━━ DATA FOR THIS EXERCISE

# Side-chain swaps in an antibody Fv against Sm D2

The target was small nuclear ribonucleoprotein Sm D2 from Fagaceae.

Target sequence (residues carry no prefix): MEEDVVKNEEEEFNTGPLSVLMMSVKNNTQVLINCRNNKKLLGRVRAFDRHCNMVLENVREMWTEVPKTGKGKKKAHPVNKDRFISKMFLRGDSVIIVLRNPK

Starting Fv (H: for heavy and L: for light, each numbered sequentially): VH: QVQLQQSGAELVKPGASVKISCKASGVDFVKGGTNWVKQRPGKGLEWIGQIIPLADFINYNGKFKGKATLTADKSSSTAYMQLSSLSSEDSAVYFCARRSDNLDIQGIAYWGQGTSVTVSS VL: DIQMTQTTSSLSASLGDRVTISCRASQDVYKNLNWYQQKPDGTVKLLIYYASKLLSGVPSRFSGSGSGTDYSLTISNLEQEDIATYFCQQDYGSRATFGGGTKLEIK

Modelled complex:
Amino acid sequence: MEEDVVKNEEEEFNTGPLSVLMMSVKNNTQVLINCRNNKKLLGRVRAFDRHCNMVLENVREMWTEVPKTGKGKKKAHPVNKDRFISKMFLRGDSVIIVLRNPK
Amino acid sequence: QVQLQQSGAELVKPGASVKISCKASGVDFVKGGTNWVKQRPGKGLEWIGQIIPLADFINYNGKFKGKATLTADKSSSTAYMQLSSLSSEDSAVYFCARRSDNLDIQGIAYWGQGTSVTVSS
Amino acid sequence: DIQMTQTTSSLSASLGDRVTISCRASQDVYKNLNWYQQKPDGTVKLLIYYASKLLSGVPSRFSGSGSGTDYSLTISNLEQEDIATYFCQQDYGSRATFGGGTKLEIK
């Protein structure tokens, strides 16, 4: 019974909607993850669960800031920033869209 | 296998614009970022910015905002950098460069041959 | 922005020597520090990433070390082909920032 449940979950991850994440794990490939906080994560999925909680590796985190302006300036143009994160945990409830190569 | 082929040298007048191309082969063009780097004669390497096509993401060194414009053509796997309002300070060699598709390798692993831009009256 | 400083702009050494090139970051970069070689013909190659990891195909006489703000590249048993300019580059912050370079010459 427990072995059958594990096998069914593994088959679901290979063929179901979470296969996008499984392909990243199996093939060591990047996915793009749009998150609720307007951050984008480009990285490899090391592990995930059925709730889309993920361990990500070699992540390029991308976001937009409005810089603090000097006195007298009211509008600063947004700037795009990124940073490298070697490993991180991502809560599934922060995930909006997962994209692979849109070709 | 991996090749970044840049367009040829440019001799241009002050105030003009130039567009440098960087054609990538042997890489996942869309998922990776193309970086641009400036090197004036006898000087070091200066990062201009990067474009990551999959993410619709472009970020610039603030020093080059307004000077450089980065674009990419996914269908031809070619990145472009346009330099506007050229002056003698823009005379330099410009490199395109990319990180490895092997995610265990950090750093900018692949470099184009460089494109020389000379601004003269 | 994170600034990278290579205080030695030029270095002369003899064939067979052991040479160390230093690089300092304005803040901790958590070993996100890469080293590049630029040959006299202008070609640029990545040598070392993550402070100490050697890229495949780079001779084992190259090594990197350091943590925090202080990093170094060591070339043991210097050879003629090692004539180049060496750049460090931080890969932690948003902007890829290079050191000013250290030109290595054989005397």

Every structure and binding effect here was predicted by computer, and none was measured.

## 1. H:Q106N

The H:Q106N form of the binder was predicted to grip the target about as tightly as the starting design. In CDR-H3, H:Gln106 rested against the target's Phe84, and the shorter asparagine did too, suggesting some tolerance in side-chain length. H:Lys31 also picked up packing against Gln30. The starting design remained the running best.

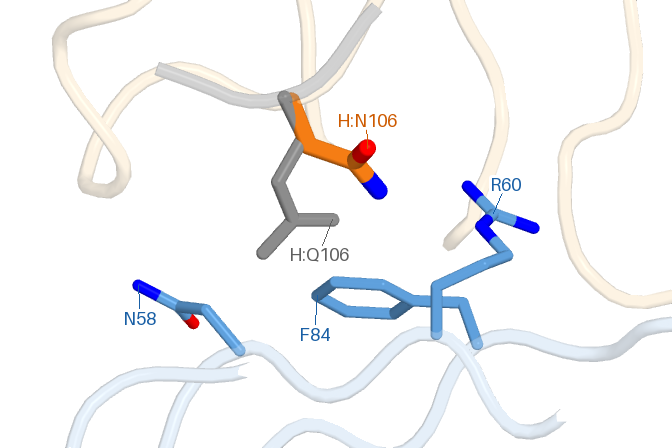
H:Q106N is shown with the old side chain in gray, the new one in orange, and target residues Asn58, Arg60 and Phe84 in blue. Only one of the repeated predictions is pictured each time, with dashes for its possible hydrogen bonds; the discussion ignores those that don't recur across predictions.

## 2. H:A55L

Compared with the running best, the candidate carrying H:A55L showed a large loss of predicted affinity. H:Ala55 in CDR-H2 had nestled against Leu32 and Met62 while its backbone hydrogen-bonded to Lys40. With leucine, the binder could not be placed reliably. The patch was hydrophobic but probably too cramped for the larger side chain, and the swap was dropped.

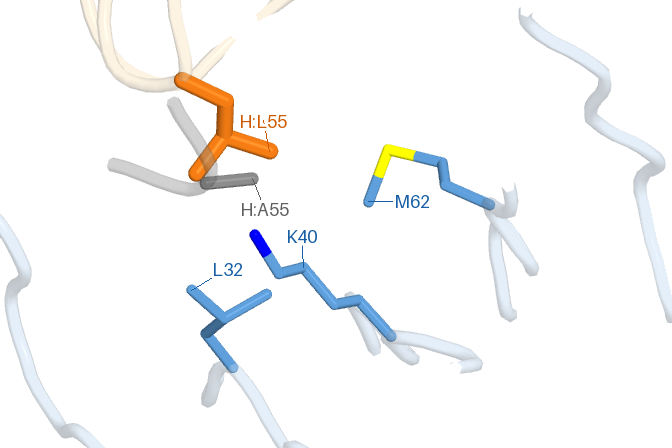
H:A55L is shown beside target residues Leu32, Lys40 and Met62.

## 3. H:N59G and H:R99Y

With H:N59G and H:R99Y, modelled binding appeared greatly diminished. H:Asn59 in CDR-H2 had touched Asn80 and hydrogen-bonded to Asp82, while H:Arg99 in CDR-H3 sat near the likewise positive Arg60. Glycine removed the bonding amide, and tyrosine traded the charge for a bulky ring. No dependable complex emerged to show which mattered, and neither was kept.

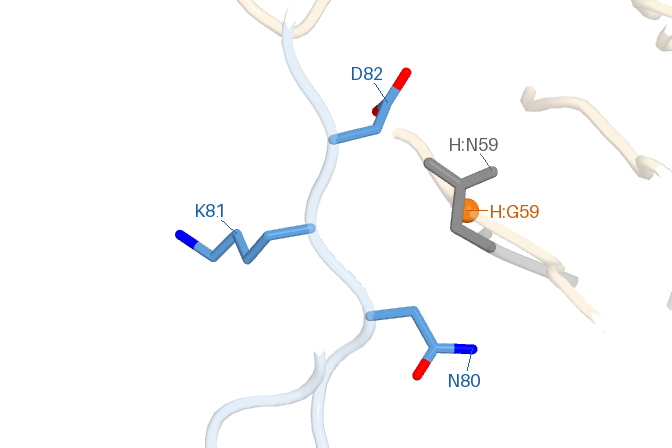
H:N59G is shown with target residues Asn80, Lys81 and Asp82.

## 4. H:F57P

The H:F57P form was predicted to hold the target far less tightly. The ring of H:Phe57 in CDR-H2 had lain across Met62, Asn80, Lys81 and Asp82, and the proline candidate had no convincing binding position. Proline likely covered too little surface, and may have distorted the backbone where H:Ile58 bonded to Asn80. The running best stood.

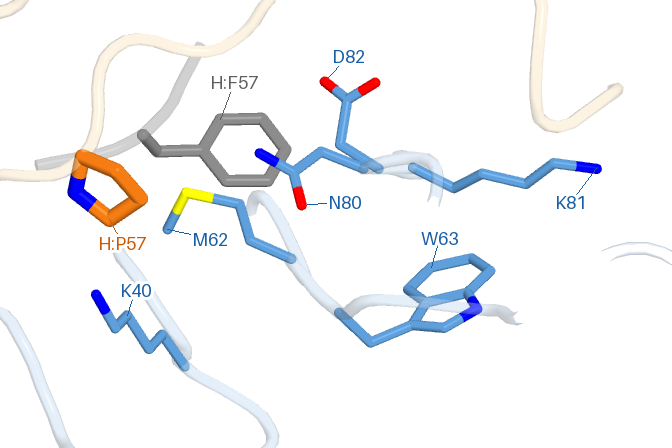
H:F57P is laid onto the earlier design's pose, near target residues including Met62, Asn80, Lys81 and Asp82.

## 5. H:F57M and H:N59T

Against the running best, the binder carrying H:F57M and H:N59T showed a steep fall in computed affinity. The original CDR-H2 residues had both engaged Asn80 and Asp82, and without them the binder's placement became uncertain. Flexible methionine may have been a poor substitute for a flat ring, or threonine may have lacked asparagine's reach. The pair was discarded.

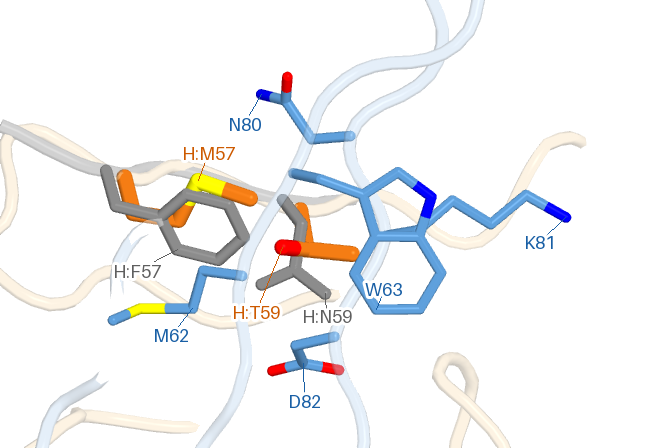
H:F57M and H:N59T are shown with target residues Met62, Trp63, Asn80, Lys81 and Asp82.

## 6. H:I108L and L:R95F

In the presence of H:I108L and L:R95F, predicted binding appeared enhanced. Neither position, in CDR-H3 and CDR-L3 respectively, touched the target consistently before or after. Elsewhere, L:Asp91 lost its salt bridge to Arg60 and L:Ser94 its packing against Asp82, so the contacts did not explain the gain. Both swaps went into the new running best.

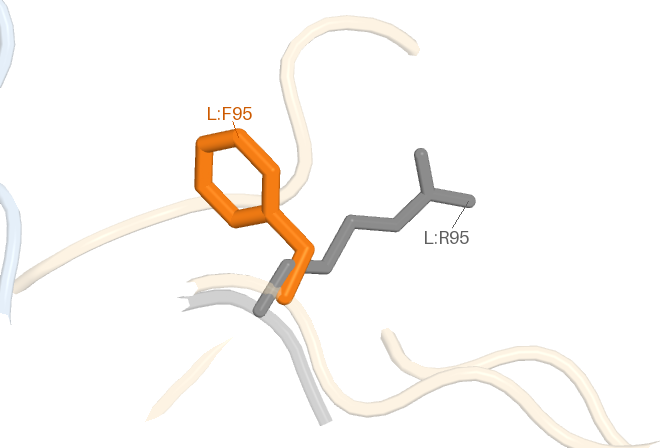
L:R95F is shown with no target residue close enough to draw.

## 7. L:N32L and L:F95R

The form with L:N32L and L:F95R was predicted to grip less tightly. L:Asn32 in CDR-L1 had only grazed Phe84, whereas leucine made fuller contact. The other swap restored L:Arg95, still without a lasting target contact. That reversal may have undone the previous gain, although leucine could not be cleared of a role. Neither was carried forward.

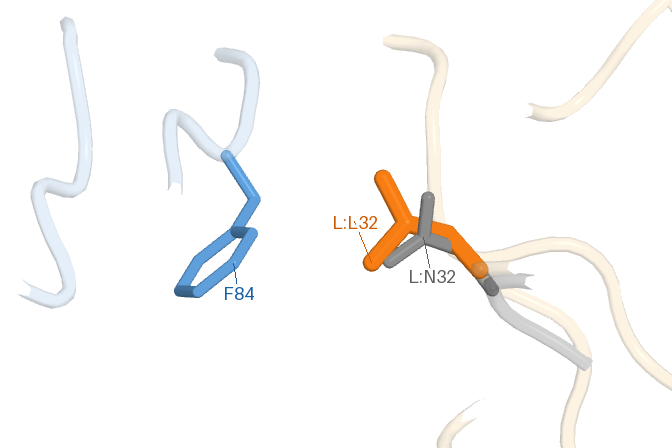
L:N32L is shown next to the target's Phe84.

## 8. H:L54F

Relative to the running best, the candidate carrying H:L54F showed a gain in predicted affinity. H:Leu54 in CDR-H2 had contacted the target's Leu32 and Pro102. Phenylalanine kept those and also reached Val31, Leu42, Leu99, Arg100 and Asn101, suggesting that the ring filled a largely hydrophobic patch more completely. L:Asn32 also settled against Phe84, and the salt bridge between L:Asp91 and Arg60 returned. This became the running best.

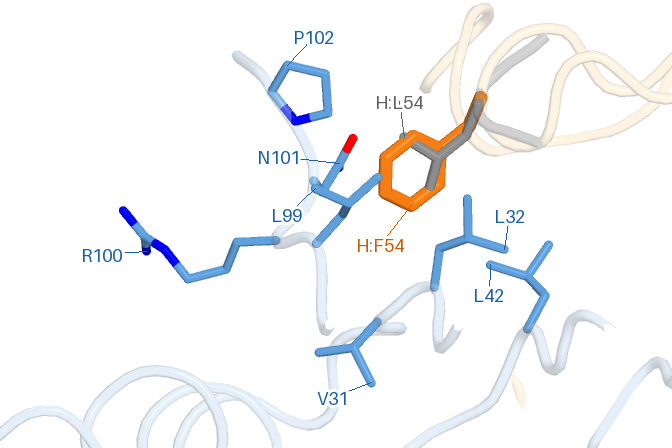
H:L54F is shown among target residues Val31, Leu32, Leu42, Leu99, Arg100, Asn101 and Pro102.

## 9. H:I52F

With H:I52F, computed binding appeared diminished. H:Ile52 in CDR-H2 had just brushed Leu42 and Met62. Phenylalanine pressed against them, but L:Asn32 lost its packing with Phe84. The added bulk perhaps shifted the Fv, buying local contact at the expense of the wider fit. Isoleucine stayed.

━━━━

▶ YOUR OBJECTIVE: From the line holding "H:A55L is shown" to the line holding "## 5. H:F57M and H:N59T", both included, retype the entries above exactly and drop the pictures.

▶ OUTPUT OF THE TASK:
H:A55L is shown beside target residues Leu32, Lys40 and Met62.

## 3. H:N59G and H:R99Y

With H:N59G and H:R99Y, modelled binding appeared greatly diminished. H:Asn59 in CDR-H2 had touched Asn80 and hydrogen-bonded to Asp82, while H:Arg99 in CDR-H3 sat near the likewise positive Arg60. Glycine removed the bonding amide, and tyrosine traded the charge for a bulky ring. No dependable complex emerged to show which mattered, and neither was kept.

H:N59G is shown with target residues Asn80, Lys81 and Asp82.

## 4. H:F57P

The H:F57P form was predicted to hold the target far less tightly. The ring of H:Phe57 in CDR-H2 had lain across Met62, Asn80, Lys81 and Asp82, and the proline candidate had no convincing binding position. Proline likely covered too little surface, and may have distorted the backbone where H:Ile58 bonded to Asn80. The running best stood.

H:F57P is laid onto the earlier design's pose, near target residues including Met62, Asn80, Lys81 and Asp82.

## 5. H:F57M and H:N59T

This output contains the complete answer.